* _What you should do_: Would you return, word for word, the lines of the data below from the line with "E3T, with the" through the line with "Q: Q37, in the", and no others?

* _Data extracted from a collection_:
=== Section Start ===

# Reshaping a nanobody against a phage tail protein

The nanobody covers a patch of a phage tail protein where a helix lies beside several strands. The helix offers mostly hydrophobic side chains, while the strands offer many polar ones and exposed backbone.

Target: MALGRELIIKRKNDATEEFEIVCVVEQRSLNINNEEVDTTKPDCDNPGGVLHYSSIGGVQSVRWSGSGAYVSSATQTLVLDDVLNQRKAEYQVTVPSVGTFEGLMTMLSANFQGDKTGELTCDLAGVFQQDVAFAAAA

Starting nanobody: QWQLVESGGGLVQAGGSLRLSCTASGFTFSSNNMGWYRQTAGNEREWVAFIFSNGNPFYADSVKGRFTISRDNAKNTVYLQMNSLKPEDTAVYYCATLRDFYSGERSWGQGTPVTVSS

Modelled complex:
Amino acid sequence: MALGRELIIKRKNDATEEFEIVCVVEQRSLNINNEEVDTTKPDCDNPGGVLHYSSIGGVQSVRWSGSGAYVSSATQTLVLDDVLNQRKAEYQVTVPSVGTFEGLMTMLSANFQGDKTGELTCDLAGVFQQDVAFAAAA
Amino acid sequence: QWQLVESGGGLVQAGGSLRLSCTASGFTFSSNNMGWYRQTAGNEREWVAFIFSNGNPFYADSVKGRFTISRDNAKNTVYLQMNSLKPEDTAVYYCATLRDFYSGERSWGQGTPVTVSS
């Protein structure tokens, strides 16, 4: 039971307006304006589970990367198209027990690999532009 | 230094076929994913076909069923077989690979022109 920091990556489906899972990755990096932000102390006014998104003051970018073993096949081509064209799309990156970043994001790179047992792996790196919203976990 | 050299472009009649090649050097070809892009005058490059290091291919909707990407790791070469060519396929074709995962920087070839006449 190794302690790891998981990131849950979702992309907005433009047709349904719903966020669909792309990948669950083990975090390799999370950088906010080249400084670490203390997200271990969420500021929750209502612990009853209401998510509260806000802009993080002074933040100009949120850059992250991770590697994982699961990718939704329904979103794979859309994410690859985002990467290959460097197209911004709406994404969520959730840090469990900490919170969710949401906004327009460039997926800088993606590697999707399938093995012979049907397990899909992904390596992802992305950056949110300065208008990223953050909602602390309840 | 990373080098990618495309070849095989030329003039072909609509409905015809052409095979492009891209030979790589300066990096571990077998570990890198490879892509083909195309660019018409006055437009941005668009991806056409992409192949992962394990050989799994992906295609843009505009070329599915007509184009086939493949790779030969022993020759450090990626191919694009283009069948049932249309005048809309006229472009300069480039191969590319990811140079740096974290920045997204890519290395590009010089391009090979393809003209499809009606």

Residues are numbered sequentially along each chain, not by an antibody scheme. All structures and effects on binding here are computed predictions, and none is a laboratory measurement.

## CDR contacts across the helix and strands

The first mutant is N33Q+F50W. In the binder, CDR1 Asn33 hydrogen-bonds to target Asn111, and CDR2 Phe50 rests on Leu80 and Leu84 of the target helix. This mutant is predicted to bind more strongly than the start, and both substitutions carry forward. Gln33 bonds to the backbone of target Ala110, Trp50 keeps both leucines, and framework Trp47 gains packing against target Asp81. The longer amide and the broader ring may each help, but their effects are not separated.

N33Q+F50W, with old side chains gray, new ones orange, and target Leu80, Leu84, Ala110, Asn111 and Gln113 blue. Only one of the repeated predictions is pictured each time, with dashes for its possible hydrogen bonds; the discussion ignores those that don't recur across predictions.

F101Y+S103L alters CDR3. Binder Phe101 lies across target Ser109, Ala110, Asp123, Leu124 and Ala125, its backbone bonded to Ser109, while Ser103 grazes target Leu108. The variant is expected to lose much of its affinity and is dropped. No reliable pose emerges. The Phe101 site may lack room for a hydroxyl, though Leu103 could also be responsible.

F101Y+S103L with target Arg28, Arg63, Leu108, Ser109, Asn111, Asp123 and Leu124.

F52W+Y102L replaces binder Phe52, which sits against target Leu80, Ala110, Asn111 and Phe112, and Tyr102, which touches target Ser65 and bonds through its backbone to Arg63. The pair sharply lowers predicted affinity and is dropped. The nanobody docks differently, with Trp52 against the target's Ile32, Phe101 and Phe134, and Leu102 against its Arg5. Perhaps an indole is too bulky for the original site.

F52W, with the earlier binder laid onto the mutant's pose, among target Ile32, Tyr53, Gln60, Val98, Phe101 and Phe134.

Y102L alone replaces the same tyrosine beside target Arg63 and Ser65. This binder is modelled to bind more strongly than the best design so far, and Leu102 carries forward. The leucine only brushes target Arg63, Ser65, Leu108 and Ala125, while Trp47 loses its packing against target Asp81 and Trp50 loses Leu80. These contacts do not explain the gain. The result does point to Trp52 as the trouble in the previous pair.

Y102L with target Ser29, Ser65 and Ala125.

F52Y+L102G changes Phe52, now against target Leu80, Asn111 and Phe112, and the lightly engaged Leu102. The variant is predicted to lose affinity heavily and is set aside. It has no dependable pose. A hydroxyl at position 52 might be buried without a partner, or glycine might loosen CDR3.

=== Section End ===
=== Section Start ===

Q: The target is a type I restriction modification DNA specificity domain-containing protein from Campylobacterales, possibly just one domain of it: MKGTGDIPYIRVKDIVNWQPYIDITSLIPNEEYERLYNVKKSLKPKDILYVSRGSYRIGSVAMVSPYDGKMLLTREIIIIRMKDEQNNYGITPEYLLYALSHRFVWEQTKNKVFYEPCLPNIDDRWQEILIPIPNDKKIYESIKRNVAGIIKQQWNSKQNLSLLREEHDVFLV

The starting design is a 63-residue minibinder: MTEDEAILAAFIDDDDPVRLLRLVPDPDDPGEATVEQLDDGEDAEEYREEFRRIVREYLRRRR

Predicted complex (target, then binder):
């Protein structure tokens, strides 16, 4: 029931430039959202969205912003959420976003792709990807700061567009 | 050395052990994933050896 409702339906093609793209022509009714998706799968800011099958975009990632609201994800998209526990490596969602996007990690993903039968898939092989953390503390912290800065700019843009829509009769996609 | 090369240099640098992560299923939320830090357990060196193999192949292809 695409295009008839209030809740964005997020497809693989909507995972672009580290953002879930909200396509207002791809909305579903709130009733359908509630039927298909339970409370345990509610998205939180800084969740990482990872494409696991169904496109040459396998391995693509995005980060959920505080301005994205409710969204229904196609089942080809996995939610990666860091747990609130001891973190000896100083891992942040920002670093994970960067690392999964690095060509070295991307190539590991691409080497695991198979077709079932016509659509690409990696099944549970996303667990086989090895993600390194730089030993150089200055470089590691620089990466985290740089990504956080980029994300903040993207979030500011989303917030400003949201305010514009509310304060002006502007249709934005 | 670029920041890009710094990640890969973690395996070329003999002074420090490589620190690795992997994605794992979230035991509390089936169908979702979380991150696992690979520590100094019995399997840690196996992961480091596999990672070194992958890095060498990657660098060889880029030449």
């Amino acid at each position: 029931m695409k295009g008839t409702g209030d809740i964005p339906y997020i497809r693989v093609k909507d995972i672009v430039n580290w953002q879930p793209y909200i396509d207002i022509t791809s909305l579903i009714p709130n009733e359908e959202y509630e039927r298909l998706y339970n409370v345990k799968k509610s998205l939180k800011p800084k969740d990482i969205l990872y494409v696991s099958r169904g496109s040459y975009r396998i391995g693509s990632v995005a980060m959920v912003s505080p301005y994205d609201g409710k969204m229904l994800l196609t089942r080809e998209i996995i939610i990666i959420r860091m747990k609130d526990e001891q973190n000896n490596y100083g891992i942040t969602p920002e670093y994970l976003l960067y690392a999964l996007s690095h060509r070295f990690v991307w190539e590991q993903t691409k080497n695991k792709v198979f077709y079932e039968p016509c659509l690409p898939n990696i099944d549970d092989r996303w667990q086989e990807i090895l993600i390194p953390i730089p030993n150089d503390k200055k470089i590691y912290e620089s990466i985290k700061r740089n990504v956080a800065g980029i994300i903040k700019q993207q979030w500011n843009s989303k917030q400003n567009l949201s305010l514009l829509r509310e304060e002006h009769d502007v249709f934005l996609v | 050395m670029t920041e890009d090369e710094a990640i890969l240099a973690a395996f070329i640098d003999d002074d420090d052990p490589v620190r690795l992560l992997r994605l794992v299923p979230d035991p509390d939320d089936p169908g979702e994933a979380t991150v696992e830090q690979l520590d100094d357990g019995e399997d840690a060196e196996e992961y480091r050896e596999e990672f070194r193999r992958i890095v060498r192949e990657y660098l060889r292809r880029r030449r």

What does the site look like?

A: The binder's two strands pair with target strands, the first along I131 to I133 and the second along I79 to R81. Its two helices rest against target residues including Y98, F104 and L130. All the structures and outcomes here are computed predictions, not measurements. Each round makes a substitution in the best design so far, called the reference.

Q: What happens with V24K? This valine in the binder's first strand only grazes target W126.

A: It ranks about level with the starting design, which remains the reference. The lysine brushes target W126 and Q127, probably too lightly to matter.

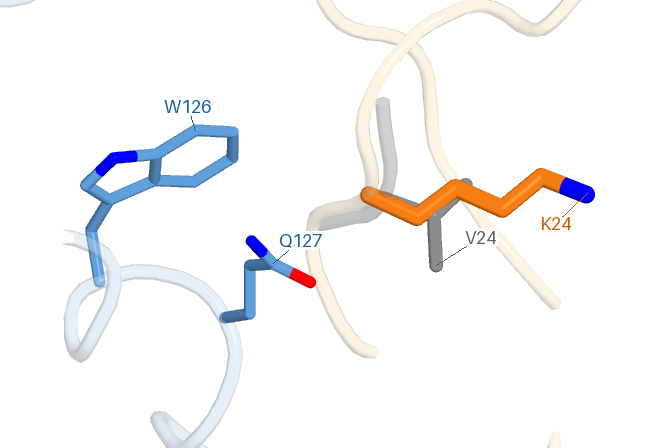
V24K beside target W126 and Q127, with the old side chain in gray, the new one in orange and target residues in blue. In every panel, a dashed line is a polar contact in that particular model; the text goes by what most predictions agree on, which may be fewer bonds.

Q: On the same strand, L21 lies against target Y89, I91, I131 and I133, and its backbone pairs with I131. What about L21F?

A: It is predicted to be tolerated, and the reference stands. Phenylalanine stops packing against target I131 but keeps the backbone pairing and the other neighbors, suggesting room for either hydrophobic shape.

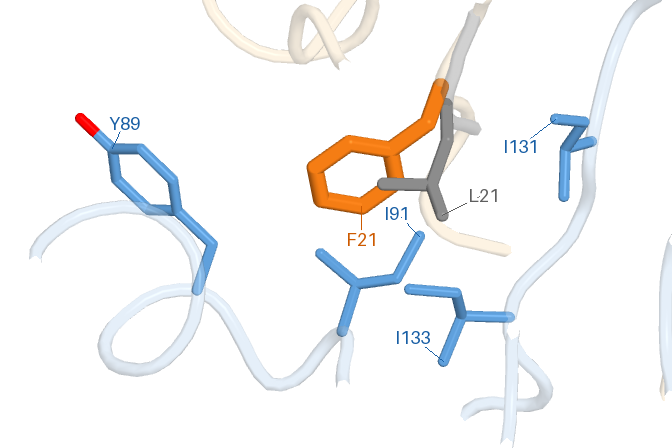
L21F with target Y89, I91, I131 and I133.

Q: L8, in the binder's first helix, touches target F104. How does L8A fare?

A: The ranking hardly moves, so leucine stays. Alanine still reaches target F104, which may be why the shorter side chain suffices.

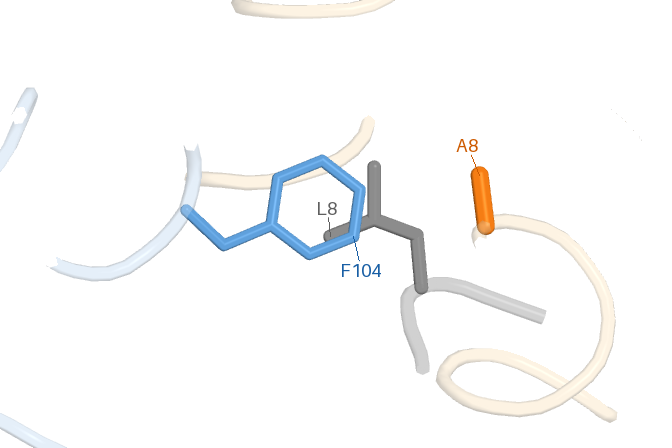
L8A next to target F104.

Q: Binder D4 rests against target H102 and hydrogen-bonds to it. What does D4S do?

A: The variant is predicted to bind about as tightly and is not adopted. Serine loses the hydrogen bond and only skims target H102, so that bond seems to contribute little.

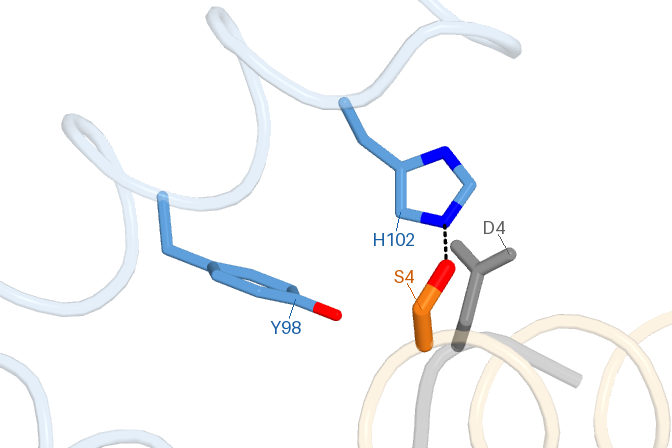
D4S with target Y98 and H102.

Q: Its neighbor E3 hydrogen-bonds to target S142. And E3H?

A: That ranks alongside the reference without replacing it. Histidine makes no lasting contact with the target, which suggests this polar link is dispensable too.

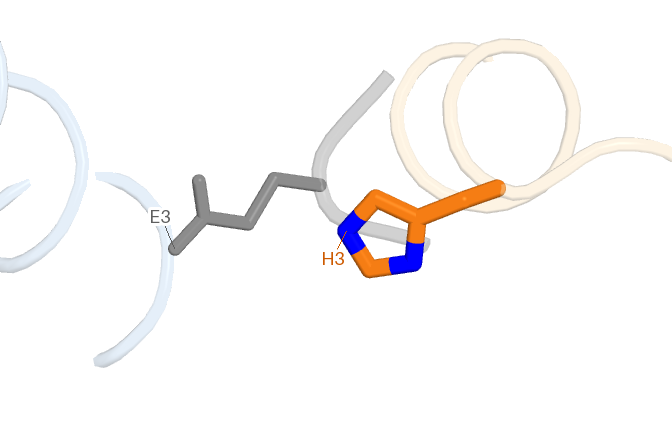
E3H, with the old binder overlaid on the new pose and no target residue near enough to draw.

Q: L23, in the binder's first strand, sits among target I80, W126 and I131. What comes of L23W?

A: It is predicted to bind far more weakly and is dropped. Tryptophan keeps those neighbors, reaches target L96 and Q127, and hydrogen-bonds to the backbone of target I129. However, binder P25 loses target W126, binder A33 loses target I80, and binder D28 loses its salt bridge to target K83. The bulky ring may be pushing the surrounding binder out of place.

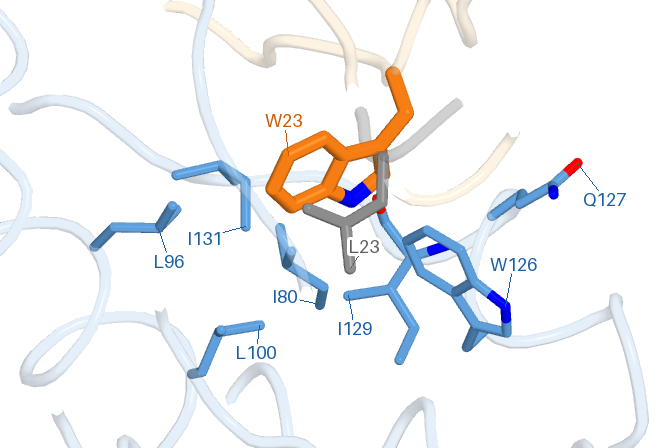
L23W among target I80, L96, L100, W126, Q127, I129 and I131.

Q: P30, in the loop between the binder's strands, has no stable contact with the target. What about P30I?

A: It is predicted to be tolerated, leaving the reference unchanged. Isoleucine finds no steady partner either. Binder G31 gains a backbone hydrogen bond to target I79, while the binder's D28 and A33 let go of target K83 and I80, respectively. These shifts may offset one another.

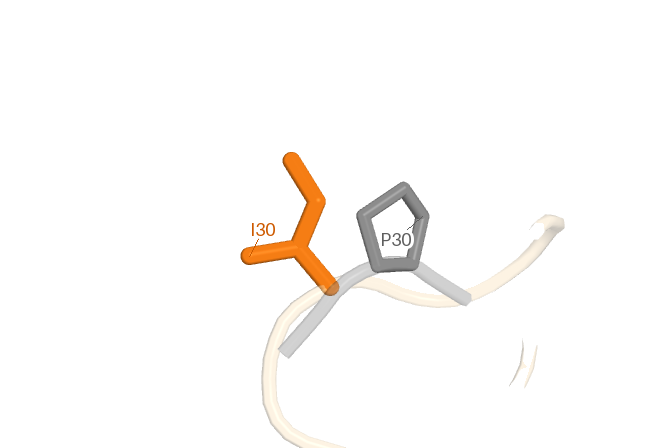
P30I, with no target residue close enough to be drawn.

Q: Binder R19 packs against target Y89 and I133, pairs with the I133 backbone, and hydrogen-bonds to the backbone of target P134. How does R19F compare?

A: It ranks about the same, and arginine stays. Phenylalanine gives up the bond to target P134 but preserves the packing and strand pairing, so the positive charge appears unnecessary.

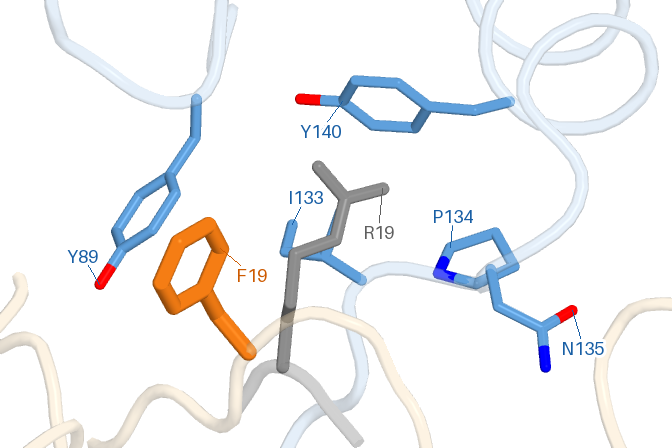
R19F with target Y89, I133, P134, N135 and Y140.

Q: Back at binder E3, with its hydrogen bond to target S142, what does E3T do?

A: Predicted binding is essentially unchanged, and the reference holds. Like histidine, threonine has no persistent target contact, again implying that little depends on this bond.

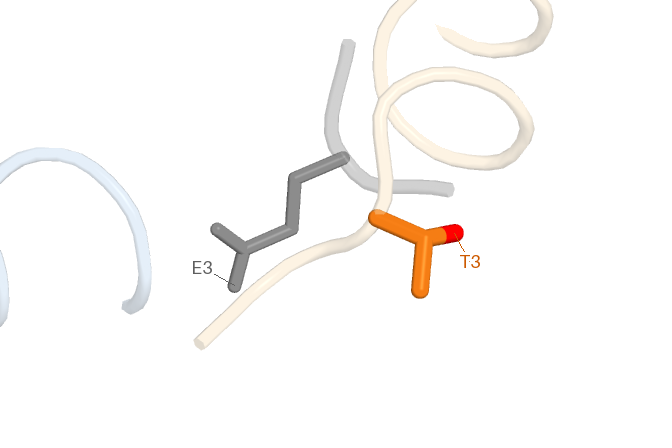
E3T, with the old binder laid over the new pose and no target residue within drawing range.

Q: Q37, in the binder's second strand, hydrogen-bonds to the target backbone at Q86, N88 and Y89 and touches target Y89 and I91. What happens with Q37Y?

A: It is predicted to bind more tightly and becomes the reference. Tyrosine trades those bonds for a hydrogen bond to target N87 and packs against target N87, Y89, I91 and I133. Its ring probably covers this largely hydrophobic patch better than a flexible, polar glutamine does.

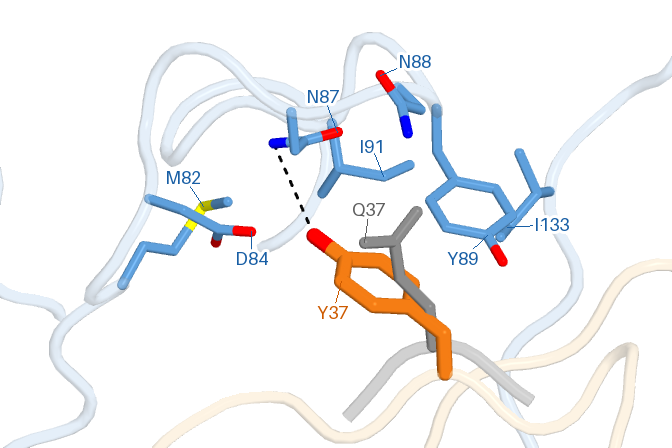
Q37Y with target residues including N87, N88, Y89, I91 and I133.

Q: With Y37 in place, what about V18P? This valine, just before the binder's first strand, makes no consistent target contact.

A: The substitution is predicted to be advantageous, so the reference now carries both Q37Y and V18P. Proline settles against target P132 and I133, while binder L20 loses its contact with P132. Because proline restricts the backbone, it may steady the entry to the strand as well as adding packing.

=== Section End ===
=== Section Start ===

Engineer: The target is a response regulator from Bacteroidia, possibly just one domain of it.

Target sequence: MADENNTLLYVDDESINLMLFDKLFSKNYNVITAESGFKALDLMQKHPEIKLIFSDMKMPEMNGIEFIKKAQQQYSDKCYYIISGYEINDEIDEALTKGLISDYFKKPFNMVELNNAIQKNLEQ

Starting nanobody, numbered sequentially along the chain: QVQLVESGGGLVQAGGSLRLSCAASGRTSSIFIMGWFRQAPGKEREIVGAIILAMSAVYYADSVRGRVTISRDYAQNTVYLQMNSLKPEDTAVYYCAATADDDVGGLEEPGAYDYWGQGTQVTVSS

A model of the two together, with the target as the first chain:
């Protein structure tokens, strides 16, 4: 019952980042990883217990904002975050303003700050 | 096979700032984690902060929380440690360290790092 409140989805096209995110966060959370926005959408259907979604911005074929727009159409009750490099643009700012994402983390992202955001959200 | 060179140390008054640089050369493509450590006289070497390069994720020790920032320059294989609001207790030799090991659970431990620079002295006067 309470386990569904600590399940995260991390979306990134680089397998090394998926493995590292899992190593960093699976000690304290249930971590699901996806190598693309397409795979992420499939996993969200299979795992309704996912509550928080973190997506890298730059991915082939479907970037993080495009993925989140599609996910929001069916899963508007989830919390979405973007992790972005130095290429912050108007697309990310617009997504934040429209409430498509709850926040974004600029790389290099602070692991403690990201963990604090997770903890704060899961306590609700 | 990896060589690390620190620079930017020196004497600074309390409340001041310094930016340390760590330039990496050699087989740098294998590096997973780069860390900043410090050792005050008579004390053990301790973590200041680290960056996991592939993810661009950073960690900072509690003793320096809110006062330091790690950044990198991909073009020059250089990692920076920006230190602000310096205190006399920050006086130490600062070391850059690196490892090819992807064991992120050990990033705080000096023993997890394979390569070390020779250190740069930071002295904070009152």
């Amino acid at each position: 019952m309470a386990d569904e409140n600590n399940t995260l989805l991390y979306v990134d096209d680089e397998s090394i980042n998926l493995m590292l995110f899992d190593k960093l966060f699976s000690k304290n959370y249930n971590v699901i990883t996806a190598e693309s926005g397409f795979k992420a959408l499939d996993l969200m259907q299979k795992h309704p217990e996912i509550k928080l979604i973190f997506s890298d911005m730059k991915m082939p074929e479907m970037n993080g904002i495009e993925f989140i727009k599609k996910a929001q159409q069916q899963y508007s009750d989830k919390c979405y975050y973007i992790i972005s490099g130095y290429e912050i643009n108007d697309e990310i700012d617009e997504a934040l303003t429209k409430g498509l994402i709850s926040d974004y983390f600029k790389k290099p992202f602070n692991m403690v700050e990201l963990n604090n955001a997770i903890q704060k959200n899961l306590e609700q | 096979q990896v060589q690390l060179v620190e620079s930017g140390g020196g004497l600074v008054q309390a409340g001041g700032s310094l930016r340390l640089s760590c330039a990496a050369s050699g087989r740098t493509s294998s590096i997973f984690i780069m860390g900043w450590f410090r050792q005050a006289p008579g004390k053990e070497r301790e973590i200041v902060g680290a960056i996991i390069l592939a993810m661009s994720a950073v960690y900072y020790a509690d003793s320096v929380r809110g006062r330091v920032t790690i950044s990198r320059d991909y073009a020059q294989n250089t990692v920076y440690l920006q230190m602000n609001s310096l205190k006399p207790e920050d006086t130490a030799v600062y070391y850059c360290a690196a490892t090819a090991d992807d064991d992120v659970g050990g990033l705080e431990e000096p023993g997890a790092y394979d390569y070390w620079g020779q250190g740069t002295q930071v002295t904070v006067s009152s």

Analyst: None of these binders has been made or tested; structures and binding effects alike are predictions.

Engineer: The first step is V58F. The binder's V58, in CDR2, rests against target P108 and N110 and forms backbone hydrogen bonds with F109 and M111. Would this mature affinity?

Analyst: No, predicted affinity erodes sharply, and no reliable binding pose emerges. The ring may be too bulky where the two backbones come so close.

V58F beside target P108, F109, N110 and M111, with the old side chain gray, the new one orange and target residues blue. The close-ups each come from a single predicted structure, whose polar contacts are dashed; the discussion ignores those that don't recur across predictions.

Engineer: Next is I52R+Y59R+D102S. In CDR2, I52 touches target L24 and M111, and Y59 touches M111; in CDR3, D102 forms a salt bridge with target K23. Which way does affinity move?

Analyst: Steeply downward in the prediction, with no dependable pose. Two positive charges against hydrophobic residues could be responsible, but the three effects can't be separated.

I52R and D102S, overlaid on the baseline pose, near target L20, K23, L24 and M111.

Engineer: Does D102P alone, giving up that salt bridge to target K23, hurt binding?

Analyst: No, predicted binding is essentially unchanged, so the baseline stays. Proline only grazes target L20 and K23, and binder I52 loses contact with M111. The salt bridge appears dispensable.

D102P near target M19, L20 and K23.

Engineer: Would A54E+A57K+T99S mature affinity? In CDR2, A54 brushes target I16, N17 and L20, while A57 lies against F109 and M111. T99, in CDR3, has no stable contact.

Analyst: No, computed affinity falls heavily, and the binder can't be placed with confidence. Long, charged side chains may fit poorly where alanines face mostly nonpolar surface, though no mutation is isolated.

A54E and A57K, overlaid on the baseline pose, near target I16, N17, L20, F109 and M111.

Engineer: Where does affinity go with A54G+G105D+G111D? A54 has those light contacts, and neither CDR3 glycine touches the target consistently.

=== Section End ===

* _Reply to the task_:
E3T, with the old binder laid over the new pose and no target residue within drawing range.

Q: Q37, in the binder's second strand, hydrogen-bonds to the target backbone at Q86, N88 and Y89 and touches target Y89 and I91. What happens with Q37Y?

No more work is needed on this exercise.